Brief Summary
Alright ji, toh yeh hai Coordinate Geometry ka day 13 of the 14-day marathon by Mission JEET. Sir talks about plotting points on the Cartesian plane, distance formula, section formula, and how to apply these concepts to solve problems, including some tricky ones involving quadrilaterals and collinearity. Also, there's a pep talk about not getting bogged down by tough questions and focusing on content over flashy names.
- Basics of Coordinate Geometry
- Distance and Section Formulas
- Application to Various Geometric Problems
Introduction and Schedule
Sir welcomes everyone to Day 13 of the 14-day marathon, focusing on Coordinate Geometry. He apologizes for being late due to traffic and other work commitments. He outlines the schedule: February 13th and 14th will complete the 14-day marathon, followed by Maha-Marathons on the 15th and 16th to brush up the entire Maths syllabus. A final touch-up session is scheduled for February 17th at 4:00 AM, covering all formulas and important questions.
Cartesian Plane and Basic Concepts
Sir explains the basics of coordinate geometry, including the x-axis, y-axis, and the origin on a graph paper. The entire plane is referred to as the Cartesian plane. He explains how to plot a point, say P (2, 3), by moving 2 units on the x-axis and 3 units on the y-axis. Similarly, he plots another point R (-2, -4).
Quadrants and Distance from Axes
The x and y axes divide the plane into four quadrants: first, second, third, and fourth. He explains how to identify the quadrant in which a point lies. The distance of a point P from the x-axis is equal to its y-coordinate, and the distance from the y-axis is equal to its x-coordinate, always taken as positive values.

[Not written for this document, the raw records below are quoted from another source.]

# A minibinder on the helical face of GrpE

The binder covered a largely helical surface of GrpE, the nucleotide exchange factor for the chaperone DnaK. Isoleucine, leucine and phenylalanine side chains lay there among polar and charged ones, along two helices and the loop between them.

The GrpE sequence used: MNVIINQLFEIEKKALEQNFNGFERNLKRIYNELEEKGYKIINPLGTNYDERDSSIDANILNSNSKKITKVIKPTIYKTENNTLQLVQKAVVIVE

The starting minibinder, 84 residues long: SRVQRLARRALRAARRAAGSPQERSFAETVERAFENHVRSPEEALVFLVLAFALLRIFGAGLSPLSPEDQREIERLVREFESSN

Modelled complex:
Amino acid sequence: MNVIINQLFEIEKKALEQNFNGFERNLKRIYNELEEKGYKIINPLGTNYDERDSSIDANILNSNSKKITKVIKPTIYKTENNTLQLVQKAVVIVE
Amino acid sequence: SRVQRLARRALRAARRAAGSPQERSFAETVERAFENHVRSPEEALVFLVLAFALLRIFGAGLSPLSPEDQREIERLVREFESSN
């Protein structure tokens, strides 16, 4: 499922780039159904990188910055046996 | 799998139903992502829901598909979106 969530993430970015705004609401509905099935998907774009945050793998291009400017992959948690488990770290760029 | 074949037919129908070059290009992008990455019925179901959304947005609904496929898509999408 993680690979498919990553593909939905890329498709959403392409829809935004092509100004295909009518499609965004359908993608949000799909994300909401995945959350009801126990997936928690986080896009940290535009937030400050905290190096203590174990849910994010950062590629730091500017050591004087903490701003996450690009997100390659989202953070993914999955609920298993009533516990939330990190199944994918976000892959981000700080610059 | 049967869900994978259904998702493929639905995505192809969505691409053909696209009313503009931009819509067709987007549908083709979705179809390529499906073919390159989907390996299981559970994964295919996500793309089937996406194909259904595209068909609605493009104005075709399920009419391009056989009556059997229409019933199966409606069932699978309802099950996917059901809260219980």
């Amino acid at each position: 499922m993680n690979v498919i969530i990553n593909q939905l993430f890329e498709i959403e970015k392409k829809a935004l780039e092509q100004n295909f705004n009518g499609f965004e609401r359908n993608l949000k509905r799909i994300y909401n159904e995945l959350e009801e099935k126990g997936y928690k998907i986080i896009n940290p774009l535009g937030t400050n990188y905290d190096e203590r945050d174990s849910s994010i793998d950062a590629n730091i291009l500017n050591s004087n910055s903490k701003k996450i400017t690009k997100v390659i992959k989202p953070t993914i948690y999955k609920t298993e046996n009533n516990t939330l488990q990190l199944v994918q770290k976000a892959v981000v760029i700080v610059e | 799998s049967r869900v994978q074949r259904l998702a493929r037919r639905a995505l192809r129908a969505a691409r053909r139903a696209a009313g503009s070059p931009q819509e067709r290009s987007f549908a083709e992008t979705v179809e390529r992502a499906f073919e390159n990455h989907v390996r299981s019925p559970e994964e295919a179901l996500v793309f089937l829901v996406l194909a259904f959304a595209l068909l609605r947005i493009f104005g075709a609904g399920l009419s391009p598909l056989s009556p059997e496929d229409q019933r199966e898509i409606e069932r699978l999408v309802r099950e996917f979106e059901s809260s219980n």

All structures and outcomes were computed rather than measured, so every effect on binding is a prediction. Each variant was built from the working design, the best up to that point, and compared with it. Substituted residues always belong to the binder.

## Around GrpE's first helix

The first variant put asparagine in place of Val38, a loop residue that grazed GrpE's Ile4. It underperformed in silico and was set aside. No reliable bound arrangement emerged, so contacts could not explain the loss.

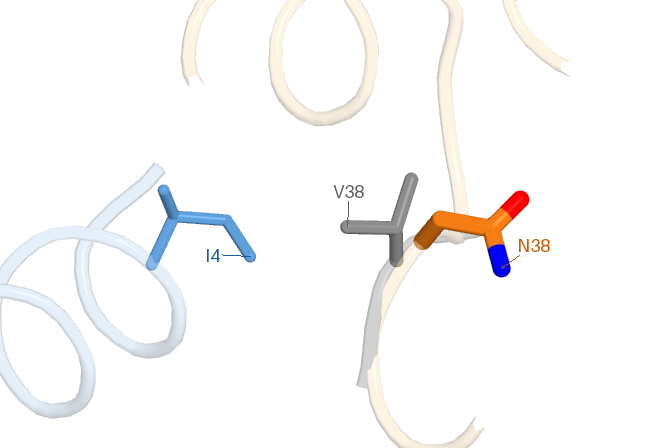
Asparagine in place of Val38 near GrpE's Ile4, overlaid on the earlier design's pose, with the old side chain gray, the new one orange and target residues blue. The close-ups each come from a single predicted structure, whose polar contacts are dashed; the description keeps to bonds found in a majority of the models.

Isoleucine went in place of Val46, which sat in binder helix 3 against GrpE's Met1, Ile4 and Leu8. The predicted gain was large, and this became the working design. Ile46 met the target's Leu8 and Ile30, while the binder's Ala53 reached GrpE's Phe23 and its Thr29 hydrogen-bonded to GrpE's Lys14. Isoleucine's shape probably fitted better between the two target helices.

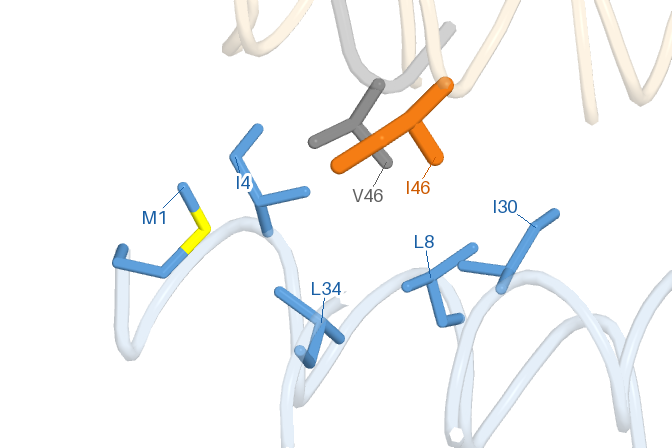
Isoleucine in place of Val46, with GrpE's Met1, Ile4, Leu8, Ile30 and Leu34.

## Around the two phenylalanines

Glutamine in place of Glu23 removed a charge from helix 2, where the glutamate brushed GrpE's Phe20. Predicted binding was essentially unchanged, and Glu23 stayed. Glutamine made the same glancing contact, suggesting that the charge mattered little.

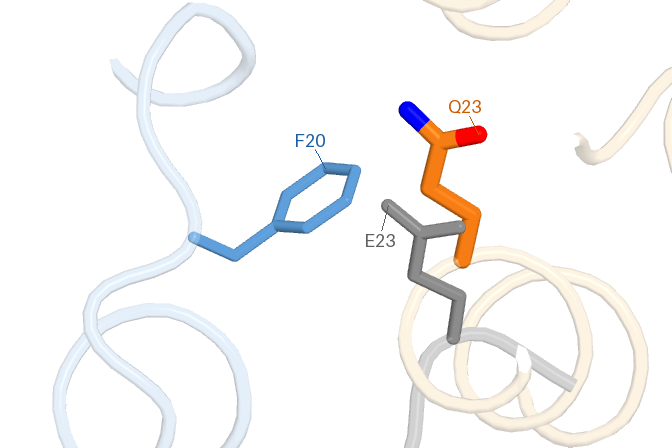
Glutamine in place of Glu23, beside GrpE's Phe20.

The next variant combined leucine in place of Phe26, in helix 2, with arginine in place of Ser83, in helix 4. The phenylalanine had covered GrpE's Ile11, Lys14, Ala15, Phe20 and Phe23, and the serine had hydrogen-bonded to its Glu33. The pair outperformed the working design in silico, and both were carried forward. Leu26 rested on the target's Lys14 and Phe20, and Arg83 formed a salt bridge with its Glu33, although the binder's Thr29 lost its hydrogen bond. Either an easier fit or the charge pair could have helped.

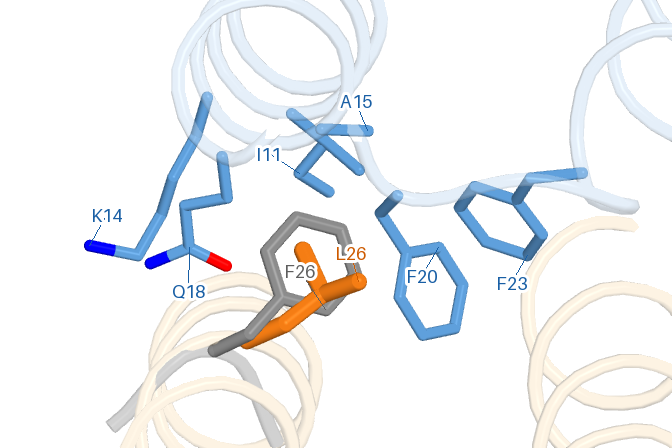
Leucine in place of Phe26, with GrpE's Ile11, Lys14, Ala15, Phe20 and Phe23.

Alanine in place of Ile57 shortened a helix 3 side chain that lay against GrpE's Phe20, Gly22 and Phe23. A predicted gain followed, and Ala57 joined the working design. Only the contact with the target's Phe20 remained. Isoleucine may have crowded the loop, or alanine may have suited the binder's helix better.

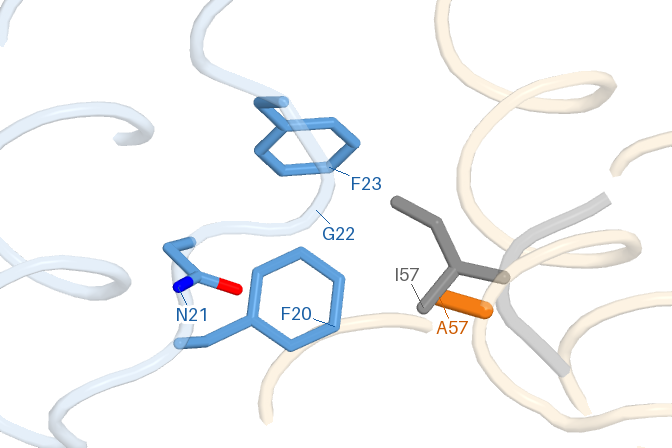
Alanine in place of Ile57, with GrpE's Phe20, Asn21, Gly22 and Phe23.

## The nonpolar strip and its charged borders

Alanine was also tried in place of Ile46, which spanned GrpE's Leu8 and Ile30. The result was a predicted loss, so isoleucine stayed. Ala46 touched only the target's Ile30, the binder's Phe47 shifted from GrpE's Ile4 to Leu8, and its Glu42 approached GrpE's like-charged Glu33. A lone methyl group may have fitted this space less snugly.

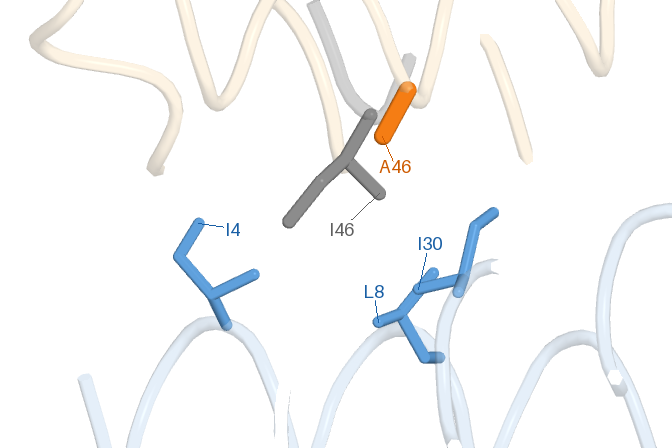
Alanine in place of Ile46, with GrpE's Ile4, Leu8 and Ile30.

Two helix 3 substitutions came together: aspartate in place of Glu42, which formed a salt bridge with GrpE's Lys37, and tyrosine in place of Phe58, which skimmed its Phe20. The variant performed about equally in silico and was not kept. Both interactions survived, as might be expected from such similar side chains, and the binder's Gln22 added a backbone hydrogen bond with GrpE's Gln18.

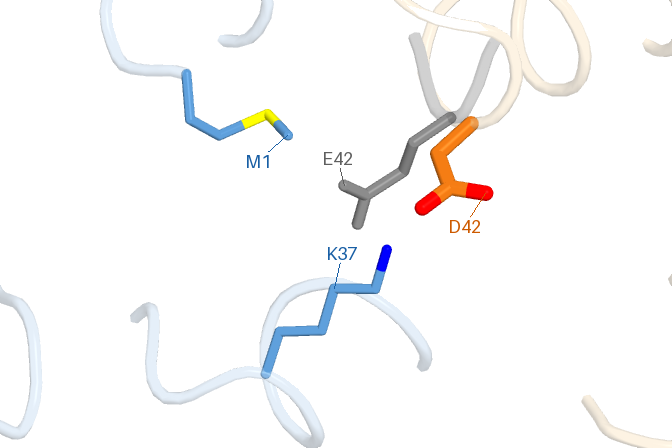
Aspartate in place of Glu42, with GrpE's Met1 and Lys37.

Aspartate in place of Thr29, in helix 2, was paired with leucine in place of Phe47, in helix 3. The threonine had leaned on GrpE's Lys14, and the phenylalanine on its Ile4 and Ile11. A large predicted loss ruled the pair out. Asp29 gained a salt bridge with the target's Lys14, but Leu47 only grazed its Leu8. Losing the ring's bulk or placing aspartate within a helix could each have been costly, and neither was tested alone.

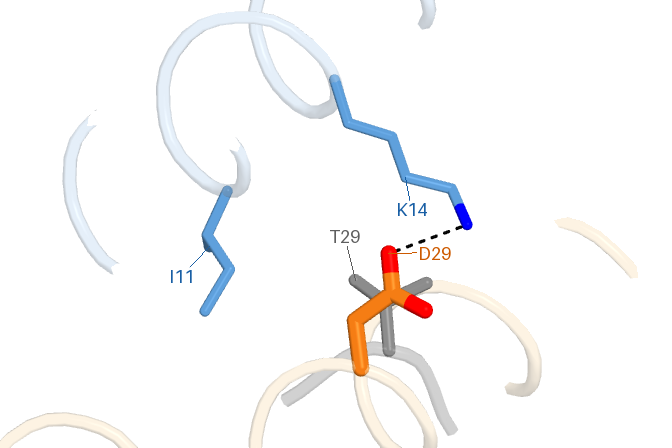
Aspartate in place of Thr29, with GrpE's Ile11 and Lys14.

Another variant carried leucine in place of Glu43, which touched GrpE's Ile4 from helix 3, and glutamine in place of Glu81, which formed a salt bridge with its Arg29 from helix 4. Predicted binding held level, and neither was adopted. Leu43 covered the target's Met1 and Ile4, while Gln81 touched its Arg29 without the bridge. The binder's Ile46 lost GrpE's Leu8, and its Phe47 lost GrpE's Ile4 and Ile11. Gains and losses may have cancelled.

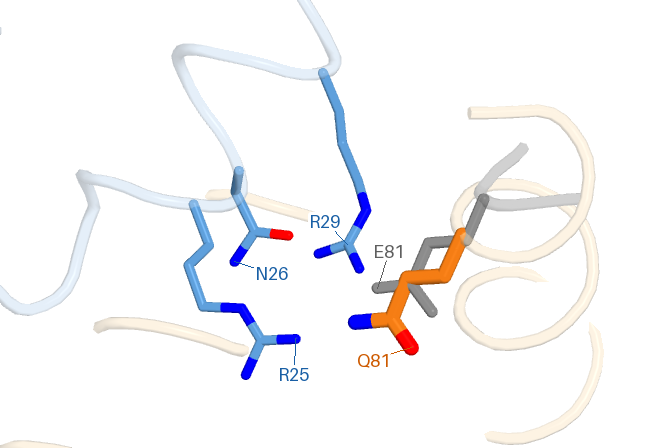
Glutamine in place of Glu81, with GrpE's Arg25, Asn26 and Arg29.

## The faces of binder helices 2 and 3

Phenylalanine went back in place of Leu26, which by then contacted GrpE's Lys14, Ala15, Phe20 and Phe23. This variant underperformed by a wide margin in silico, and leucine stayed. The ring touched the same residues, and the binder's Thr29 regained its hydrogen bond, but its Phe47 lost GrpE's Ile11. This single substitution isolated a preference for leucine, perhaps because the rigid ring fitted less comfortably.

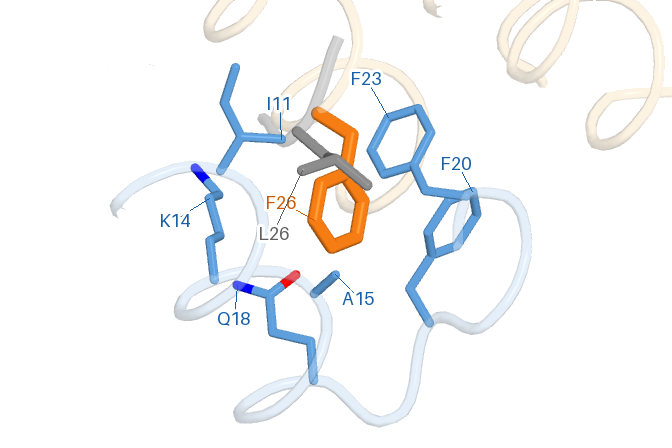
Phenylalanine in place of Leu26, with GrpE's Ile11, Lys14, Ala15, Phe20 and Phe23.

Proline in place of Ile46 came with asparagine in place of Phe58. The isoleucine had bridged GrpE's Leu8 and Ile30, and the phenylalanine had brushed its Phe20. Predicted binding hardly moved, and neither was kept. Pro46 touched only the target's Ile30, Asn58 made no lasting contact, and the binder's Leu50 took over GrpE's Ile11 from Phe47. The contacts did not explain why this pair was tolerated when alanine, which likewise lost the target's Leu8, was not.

Abscissa, Ordinate, and Lallu Problem
The x-coordinate is also known as the abscissa, and the y-coordinate is known as the ordinate. Sir introduces a "Lallu Problem" where students have to find the abscissa, ordinate, distance from the y-axis, distance from the x-axis, and the quadrant of a point S (-3, 4) without plotting it on a graph. He then explains the sign conventions for each quadrant.
Equations of Axes and Random Points
Sir explains that on the x-axis, the y-coordinate is always zero, hence the equation of the x-axis is y = 0. Similarly, on the y-axis, the x-coordinate is always zero, so the equation of the y-axis is x = 0. A random point on the x-axis can be represented as (x, 0), and a random point on the y-axis as (0, y).
Distance Formula Introduction
Sir transitions to the distance formula, which is used to calculate the distance between two points P and R. He states the formula: D = √((x2 - x1)² + (y2 - y1)²). He mentions that coordinate geometry mainly revolves around the distance formula and the section formula.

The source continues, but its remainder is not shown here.